*** Data for analysis ***
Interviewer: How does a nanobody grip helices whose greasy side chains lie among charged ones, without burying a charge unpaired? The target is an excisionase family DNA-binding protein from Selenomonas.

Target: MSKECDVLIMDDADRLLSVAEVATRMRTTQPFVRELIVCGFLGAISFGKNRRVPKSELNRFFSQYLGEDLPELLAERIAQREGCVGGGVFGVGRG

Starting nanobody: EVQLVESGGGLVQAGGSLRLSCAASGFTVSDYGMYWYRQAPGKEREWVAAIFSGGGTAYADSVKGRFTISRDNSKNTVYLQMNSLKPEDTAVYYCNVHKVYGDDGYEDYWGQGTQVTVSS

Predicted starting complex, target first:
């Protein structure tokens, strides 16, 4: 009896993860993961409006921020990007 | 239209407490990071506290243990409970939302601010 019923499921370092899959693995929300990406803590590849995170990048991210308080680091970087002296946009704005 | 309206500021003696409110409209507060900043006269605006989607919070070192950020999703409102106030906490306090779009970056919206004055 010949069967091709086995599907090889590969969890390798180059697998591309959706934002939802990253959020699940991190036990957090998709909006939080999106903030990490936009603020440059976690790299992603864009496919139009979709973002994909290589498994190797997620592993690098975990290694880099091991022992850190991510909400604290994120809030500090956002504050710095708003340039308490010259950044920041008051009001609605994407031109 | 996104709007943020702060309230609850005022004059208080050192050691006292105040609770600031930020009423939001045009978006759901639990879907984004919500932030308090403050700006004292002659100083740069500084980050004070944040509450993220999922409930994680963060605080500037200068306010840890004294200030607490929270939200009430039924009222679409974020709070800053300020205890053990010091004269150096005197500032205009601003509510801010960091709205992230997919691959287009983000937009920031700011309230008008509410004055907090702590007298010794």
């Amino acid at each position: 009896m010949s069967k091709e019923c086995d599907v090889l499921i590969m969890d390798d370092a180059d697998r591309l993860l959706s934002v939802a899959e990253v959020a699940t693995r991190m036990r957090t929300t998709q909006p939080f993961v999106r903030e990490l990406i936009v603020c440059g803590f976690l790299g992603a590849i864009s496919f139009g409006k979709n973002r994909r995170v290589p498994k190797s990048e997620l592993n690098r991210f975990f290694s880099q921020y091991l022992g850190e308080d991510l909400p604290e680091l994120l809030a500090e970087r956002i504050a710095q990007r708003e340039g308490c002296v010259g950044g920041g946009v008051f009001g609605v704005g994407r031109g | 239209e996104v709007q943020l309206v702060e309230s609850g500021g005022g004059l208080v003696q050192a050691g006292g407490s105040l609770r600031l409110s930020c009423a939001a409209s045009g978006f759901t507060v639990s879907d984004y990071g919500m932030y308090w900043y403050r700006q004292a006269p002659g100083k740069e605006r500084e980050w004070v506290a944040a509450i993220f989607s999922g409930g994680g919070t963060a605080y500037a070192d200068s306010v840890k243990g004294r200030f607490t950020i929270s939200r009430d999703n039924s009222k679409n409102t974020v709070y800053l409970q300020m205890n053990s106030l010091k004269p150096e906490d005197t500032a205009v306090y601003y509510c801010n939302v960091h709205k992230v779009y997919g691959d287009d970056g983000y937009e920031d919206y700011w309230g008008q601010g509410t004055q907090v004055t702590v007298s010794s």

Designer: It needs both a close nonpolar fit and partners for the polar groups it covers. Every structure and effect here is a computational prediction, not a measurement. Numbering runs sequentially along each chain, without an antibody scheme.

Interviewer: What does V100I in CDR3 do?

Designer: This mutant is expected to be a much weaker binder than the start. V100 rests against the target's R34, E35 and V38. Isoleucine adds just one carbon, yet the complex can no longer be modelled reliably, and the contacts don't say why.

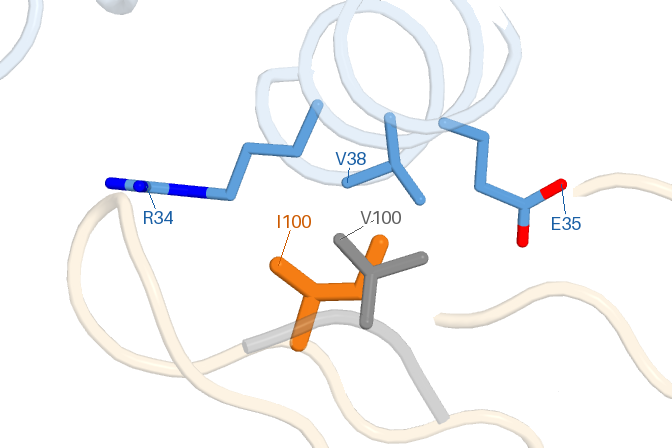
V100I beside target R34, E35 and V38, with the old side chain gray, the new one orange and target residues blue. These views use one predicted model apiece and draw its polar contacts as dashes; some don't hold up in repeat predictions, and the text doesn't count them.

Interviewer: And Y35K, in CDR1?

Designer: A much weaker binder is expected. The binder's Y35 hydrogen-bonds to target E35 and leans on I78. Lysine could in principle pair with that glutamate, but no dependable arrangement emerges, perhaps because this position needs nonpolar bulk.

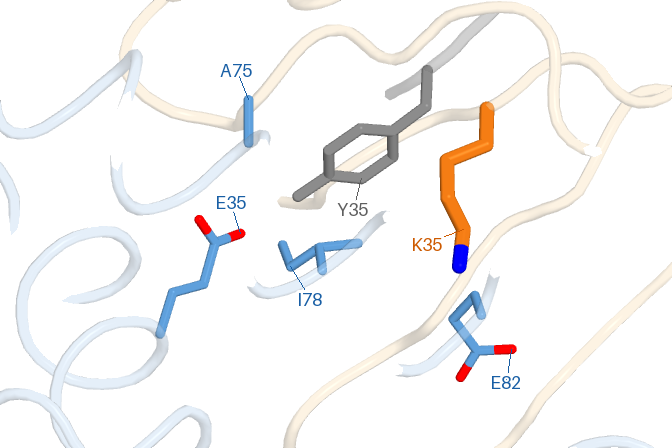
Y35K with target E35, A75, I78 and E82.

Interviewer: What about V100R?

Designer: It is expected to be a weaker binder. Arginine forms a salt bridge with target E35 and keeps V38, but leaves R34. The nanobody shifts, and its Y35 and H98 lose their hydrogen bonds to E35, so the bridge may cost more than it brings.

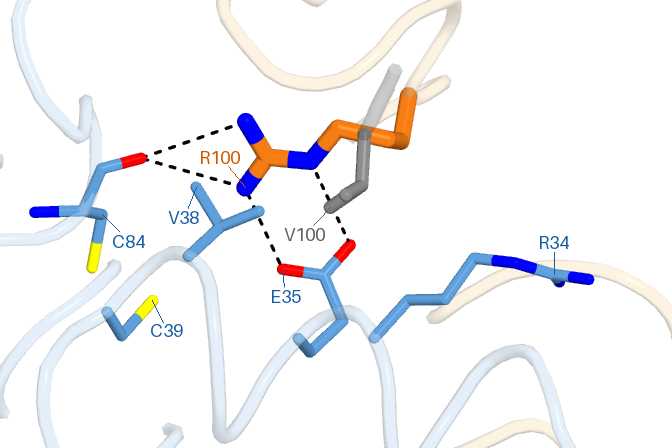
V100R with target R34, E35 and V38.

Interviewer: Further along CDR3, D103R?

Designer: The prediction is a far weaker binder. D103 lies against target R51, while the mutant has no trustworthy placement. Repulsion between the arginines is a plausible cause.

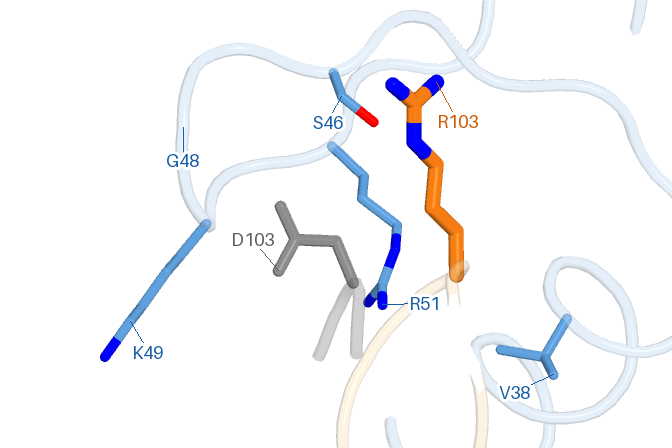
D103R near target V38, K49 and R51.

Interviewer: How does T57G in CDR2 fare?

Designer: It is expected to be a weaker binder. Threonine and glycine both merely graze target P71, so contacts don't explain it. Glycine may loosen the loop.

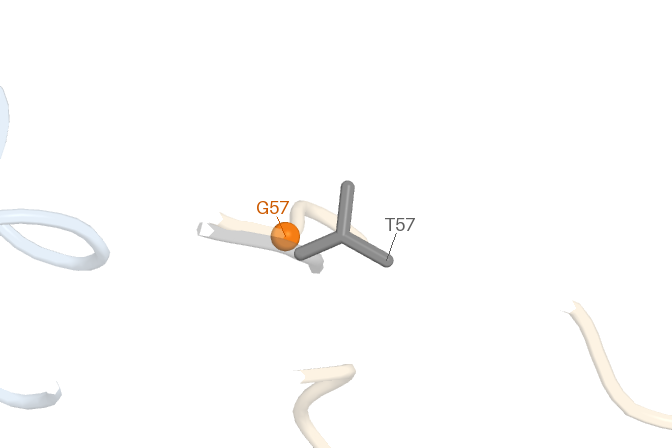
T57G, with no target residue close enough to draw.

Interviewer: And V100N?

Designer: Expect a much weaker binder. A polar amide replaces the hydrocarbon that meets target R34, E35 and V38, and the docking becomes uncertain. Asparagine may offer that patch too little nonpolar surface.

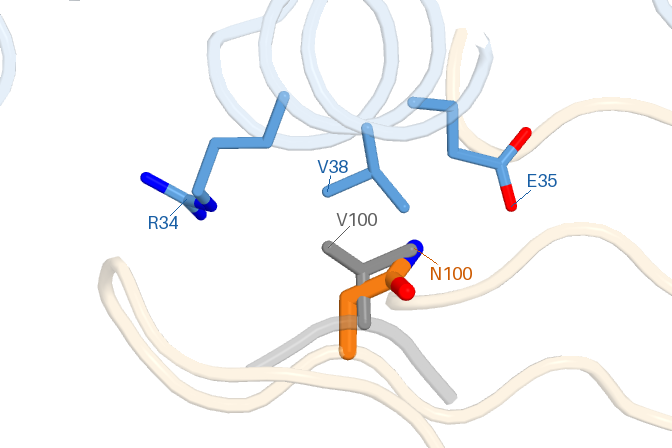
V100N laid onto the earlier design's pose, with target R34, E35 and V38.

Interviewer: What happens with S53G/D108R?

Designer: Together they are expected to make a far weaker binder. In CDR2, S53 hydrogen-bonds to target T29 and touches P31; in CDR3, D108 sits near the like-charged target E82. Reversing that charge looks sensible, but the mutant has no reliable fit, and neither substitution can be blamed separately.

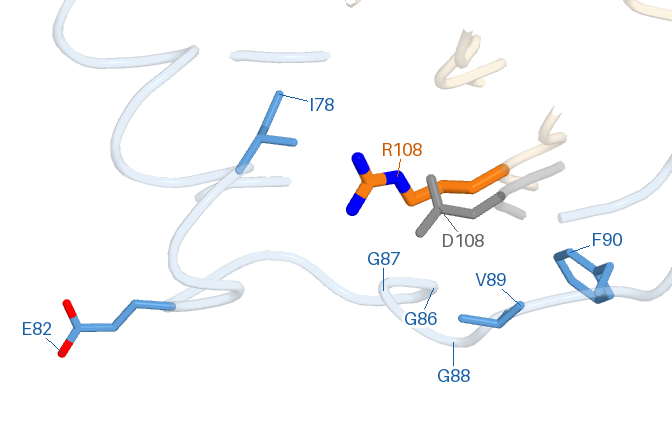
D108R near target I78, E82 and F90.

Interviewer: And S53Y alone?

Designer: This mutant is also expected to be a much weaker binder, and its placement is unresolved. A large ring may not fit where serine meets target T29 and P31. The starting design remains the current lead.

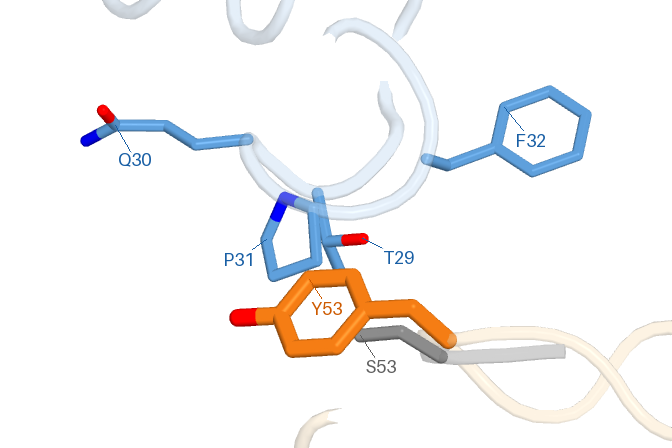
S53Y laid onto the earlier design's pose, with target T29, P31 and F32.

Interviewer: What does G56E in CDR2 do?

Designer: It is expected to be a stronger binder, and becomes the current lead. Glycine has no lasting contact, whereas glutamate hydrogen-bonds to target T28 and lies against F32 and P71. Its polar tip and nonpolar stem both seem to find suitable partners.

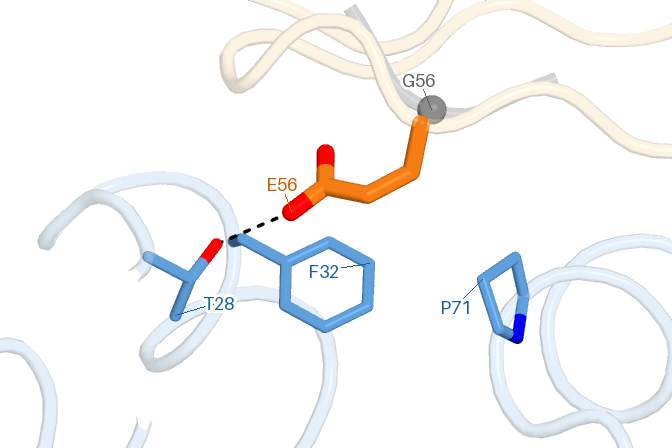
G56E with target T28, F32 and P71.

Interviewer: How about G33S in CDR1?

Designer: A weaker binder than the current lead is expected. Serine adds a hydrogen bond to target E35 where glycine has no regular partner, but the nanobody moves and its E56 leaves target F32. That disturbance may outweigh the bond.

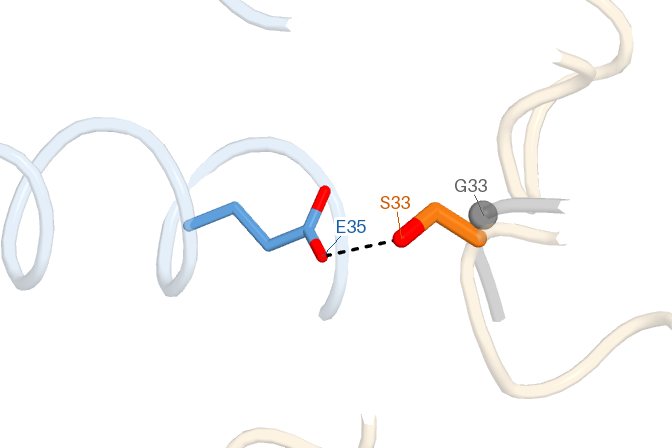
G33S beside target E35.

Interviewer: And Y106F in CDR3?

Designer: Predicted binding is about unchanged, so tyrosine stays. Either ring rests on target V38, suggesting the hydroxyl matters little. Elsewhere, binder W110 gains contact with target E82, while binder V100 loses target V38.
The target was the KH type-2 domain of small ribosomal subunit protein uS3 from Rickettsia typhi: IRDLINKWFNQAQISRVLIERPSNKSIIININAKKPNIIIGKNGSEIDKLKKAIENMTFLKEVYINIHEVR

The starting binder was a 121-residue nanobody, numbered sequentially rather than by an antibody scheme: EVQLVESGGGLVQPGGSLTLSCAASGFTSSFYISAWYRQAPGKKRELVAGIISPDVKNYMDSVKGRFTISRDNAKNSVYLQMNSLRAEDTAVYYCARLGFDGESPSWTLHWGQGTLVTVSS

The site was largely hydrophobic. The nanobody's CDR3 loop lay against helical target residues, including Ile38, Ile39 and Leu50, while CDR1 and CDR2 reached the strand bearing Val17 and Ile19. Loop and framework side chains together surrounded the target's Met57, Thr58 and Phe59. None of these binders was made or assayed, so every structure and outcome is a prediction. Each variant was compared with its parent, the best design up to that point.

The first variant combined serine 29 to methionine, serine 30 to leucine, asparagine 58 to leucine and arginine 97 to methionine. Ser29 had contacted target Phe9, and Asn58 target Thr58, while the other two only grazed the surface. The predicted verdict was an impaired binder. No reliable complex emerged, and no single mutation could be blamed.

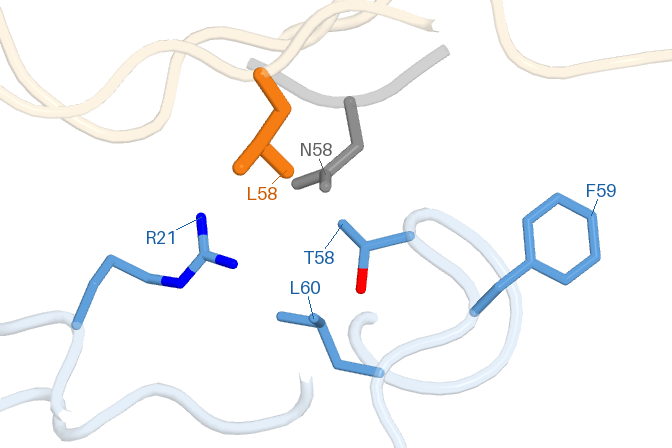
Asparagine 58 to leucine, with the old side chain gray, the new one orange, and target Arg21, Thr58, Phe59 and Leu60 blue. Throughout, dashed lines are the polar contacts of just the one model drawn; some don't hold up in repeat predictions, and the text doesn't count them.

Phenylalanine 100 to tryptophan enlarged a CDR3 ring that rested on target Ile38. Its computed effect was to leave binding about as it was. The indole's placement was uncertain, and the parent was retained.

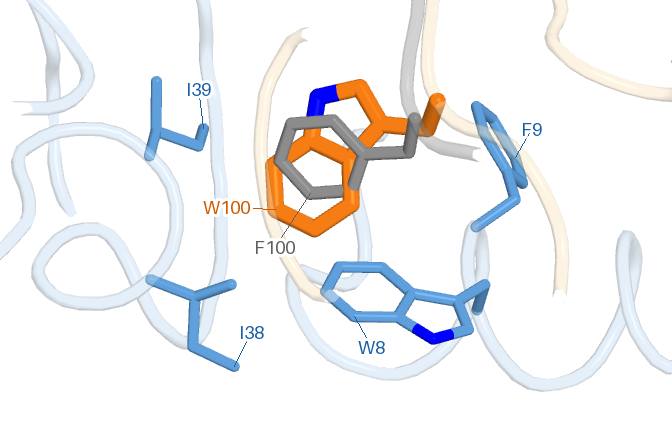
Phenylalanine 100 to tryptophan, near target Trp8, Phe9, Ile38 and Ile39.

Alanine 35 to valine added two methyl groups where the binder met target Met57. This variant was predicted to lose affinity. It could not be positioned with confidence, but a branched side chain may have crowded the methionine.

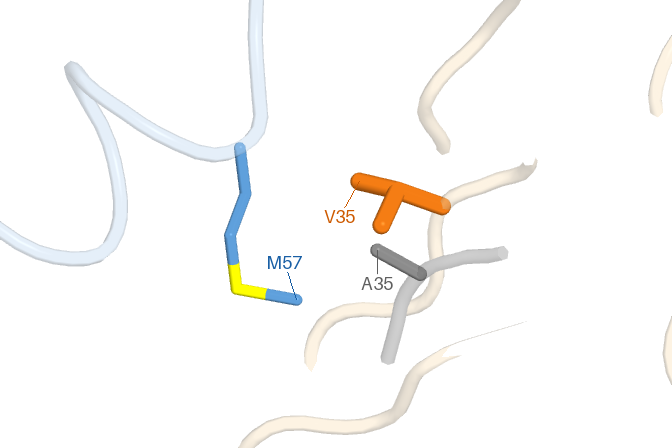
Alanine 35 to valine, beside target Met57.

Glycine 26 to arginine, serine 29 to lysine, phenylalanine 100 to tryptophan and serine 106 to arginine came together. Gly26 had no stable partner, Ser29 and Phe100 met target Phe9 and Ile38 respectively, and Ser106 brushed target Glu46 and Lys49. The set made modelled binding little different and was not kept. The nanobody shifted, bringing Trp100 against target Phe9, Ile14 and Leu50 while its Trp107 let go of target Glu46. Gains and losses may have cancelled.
***
Required action => Restate the lines above from the one containing "D103R near target V38, K49 and R51." through the one containing "D108R near target I78, E82 and F90.", inclusive, exactly and without pictures.

Written solution =>
D103R near target V38, K49 and R51.

Interviewer: How does T57G in CDR2 fare?

Designer: It is expected to be a weaker binder. Threonine and glycine both merely graze target P71, so contacts don't explain it. Glycine may loosen the loop.

T57G, with no target residue close enough to draw.

Interviewer: And V100N?

Designer: Expect a much weaker binder. A polar amide replaces the hydrocarbon that meets target R34, E35 and V38, and the docking becomes uncertain. Asparagine may offer that patch too little nonpolar surface.

V100N laid onto the earlier design's pose, with target R34, E35 and V38.

Interviewer: What happens with S53G/D108R?

Designer: Together they are expected to make a far weaker binder. In CDR2, S53 hydrogen-bonds to target T29 and touches P31; in CDR3, D108 sits near the like-charged target E82. Reversing that charge looks sensible, but the mutant has no reliable fit, and neither substitution can be blamed separately.

D108R near target I78, E82 and F90.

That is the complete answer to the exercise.